巫弦看着他失魂落魄的样子,自顾自说起了往事。
“首领,你知道为什我们攻入江州城的时候,守城的兵士纷纷倒地不起,不堪一击吗?
为什么江州的州官没有能够及时逃出城,让我们得以一锅端了那些百姓蛀虫吗?
为什么陛下迟迟不发兵镇压叛军吗?”
万安抬头看向巫弦。
“从一开始你就是陛下的人。”
巫弦笑了。
“我在江州生活了十年,像我这样的人在舜赤国应该还有许多。首领,现在,你认为陛下是怎样的人?”
万安闭上眼睛,脸上浮现安心的神情。
“陛下,深不可测。”
黎宵殿。
烛火岌岌可危,小脑斧从暗处走出,添换上崭新的蜡烛。
“万安的上书是谁截走的?”
舜月问道,烛火摇曳之下,她脸上的神情看不真切。
“十封被江州州官截留,八封被刑部侍郎温韩扣留。”
“一个区区侍郎……”舜月周身缠绕着无形的冰霜。
“温韩有子,现正在后宫巫津手下学习如何取悦陛下。”小脑斧补充道。
“除了他。”
舜月说完头也不回走出黎宵殿。
“遵旨。”烛火之下,小脑斧恭敬地跪送。
“陛下去云梦阁吗?”
龙卫看到陛下出了黎宵殿,理所当然以为她又要去云梦阁调戏贤妃娘娘。
舜月瞪了他一眼。
“摆驾太医院。”
深更半夜,执宿的太医听到陛下亲临,慌忙整理好衣装出门迎接。
“都出去。”舜月进了太医院的库房,把所有人赶了出去。
她从怀里掏出一块染血的丝帕,这正是云夕之前藏在怀里的那块,被她趁云夕心神恍惚的时候偷走。舜月回忆床榻之上的鲜血场面,抿了抿唇。

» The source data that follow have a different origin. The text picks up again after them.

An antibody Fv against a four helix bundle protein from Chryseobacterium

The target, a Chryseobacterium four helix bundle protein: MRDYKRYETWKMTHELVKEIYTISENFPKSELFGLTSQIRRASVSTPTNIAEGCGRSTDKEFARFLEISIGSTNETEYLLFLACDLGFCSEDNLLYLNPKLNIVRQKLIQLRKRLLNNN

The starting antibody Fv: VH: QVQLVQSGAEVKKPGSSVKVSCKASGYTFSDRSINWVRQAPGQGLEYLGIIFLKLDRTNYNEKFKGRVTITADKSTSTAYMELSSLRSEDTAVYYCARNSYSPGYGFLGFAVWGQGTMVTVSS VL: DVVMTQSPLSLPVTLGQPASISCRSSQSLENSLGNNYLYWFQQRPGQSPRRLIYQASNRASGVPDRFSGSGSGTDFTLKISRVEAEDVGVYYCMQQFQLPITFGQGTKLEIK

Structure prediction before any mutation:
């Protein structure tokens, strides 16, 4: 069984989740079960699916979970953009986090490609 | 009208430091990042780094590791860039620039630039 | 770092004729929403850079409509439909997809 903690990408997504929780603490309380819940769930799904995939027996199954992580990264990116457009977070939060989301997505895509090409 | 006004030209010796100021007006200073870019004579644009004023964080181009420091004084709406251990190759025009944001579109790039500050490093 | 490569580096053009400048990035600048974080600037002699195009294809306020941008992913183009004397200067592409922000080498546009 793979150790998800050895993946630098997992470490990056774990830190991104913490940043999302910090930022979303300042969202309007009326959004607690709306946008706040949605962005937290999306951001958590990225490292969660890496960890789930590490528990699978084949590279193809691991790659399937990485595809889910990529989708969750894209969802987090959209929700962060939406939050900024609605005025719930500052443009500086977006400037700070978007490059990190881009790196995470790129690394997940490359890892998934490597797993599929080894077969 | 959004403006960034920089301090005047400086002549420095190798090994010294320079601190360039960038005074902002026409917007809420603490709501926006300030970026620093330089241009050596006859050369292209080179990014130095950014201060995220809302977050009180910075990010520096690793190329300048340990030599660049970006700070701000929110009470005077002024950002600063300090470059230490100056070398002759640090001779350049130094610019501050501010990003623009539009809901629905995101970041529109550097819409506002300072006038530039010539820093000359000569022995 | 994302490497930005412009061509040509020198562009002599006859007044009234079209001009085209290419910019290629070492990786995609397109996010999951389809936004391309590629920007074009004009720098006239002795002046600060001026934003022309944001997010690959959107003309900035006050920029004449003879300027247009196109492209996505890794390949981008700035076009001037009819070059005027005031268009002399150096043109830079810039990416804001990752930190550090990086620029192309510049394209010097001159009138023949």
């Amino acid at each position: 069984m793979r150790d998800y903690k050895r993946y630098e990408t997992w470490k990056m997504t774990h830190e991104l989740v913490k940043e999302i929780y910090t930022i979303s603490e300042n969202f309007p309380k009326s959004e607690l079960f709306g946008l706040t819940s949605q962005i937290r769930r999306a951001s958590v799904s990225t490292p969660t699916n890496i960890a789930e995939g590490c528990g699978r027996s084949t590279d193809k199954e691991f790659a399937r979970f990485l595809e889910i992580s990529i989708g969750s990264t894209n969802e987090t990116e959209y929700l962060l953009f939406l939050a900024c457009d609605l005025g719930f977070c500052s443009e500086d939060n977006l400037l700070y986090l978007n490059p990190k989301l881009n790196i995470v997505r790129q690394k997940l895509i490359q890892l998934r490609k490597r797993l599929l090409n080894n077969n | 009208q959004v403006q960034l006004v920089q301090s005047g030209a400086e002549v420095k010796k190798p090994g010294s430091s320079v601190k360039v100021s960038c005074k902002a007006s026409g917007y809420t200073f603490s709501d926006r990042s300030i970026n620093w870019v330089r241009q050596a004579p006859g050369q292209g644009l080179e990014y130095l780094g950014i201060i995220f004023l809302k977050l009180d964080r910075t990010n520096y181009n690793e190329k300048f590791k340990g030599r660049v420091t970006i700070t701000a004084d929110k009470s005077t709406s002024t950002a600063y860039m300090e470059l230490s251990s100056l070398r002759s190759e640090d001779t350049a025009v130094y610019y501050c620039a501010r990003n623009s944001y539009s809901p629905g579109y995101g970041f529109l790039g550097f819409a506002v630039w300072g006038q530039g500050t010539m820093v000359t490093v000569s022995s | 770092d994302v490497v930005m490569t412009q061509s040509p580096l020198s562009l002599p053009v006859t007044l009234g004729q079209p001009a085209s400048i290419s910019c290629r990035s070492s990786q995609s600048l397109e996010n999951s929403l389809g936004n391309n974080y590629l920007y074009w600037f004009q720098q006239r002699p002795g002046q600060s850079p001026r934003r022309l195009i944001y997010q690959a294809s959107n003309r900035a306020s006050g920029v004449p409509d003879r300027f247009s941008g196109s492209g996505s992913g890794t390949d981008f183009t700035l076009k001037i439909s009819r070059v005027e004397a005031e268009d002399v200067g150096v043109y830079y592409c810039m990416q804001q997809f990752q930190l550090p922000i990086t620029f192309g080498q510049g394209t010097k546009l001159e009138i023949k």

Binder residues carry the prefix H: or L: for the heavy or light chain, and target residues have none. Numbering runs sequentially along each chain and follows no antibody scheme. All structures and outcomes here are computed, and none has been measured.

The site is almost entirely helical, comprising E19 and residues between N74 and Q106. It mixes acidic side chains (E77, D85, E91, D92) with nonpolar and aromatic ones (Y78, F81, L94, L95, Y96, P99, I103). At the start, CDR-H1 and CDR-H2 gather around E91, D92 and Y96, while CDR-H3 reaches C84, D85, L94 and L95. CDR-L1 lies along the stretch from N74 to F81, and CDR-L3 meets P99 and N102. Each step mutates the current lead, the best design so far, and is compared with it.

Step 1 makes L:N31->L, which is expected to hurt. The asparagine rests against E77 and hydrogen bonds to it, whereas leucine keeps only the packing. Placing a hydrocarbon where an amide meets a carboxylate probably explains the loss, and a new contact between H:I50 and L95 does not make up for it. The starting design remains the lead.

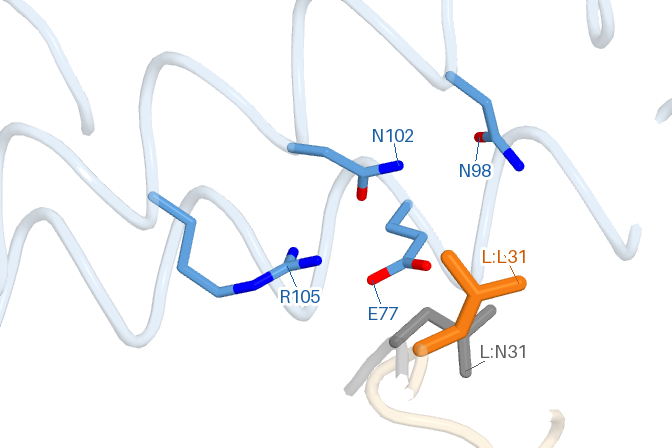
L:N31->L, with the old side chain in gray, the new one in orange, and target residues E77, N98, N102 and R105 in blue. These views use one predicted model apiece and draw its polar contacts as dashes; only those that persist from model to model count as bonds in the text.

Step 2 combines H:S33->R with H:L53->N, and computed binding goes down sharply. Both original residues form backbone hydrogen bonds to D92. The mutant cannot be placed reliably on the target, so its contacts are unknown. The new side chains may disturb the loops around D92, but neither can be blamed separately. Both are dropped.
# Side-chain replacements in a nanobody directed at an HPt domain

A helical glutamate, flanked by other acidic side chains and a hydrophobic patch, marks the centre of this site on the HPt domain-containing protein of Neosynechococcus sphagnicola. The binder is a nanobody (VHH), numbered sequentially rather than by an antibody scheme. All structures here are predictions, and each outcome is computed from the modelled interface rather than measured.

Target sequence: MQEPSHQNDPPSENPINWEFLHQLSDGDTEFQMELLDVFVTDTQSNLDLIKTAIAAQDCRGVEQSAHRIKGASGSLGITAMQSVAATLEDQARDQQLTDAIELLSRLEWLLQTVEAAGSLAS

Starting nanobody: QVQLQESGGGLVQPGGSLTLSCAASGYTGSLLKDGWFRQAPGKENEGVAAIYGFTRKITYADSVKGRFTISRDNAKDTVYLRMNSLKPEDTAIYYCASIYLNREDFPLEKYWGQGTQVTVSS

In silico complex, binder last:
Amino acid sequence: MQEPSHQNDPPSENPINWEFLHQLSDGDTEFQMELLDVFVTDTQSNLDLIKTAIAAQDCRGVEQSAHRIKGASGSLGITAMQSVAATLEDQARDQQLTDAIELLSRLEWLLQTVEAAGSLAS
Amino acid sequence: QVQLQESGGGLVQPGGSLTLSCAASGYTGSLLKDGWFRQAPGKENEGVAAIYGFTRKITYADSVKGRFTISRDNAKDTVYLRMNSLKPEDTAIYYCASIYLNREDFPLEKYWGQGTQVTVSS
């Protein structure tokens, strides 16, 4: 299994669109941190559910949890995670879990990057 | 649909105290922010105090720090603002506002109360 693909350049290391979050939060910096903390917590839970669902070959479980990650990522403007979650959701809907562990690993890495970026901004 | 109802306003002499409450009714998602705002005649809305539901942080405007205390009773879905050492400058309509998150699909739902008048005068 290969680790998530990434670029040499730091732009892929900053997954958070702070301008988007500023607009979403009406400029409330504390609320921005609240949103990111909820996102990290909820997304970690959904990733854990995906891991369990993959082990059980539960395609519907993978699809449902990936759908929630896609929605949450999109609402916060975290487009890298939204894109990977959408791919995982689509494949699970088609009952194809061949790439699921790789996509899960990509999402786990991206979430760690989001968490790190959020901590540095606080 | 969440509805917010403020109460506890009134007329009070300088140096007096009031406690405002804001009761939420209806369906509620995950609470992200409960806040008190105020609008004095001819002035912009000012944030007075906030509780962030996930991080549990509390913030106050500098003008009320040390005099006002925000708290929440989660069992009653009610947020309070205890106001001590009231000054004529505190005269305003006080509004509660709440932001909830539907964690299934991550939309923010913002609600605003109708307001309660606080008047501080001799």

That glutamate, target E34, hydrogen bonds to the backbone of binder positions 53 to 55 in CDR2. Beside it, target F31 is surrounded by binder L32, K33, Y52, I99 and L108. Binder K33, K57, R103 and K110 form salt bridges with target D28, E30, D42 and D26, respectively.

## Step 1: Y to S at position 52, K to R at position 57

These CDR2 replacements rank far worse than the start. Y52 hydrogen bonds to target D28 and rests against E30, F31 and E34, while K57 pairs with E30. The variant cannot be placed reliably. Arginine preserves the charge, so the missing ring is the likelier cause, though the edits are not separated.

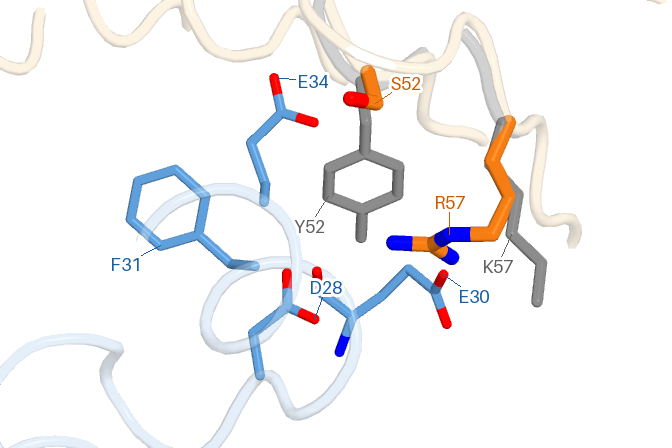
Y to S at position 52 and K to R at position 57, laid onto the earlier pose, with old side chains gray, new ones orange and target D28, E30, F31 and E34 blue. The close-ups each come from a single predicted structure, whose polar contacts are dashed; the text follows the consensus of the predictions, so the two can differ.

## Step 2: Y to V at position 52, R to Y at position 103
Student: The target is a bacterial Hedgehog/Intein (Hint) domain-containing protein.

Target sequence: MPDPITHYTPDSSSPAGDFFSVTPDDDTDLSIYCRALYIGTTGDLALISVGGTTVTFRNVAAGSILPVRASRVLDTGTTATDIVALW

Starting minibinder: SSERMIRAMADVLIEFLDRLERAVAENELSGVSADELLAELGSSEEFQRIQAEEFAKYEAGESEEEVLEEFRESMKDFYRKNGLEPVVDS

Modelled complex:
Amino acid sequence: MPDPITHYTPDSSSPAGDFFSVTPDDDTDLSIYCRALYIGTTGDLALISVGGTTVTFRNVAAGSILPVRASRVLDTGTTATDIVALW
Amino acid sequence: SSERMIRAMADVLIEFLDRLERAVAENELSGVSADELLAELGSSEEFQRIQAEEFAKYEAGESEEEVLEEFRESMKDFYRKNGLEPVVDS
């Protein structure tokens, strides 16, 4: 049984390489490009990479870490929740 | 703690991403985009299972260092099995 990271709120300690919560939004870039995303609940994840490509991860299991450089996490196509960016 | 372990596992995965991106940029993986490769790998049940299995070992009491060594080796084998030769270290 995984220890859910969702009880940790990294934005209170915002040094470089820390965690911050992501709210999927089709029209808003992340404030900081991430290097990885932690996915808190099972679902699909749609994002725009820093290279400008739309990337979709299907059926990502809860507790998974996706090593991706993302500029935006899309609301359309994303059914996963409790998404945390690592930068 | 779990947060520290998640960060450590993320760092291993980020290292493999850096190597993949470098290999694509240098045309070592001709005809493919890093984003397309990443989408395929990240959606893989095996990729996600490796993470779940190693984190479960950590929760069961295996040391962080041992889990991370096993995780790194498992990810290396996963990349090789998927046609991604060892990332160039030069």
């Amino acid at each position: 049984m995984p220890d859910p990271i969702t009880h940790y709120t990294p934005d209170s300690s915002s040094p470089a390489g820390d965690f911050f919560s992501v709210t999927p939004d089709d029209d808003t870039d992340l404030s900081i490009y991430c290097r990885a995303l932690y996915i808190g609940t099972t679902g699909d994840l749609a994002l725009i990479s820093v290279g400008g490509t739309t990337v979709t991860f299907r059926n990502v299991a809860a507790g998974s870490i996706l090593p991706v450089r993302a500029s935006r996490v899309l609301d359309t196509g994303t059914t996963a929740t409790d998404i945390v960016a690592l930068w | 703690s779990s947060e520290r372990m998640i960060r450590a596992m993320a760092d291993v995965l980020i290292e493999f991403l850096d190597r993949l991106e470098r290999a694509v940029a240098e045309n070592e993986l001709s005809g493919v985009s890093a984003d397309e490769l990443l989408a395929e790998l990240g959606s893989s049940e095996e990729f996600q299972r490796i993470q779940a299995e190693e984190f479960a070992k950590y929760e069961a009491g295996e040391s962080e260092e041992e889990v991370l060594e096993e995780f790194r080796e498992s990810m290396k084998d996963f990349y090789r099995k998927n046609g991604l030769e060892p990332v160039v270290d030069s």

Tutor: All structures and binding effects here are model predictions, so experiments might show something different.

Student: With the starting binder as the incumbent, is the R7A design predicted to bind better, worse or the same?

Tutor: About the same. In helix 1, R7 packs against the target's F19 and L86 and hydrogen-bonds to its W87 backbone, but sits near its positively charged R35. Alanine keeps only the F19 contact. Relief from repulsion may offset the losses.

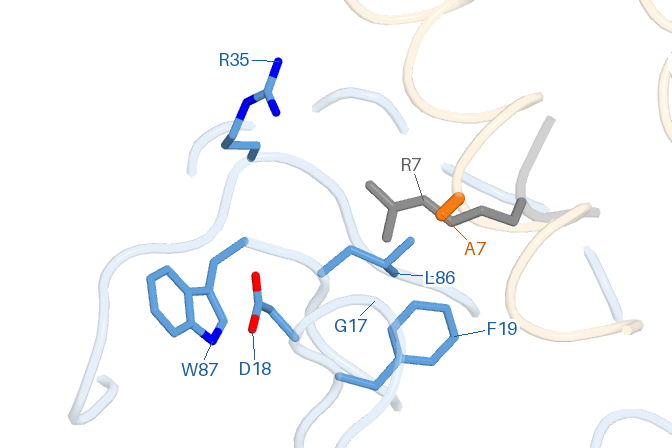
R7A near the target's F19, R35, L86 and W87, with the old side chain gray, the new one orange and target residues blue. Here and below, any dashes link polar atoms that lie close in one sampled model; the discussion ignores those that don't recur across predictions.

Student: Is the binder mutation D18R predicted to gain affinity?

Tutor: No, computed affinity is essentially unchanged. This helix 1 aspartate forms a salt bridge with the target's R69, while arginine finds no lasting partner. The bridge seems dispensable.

她走到鳞次栉比的药材柜前,回忆自己抚摸云夕手腕之时把的脉象,口中喃喃自语。
“调理气血,宁神安魂……”
执宿的太医在龙卫的虎视眈眈之下,战战兢兢。他心中各自猜想乱飞。陛下难道受伤了,这可是国家大事。可是为什么陛下不宣太医觐见,难道是伤在不可说的部位。
太医想到最近风传的陛下宠幸后宫流连忘返,不禁老脸一红。
哐当!一声,太医院的门从里面打开。
舜月笑着走出来。
“朕给美人准备了一些礼物。等天亮了送过去。”
舜月带着禁卫军威风凛凛离开太医院,看起来似乎心情很好。
太医不解地进屋准备打包送到云梦阁的药材。当他看到陛下选的什么药材的时候,老太医从脸到脖颈一片通红。
压制住走火入魔的冲动,云夕昨夜睡得很好。他唯一不满的是早上醒来,看到被褥上的血渍,听见殿外的嘈杂声。
他走出寝殿,看到云梦阁院中摆满了一箱箱药材,院子一角从太医院搬过来的药炉早就燃好火。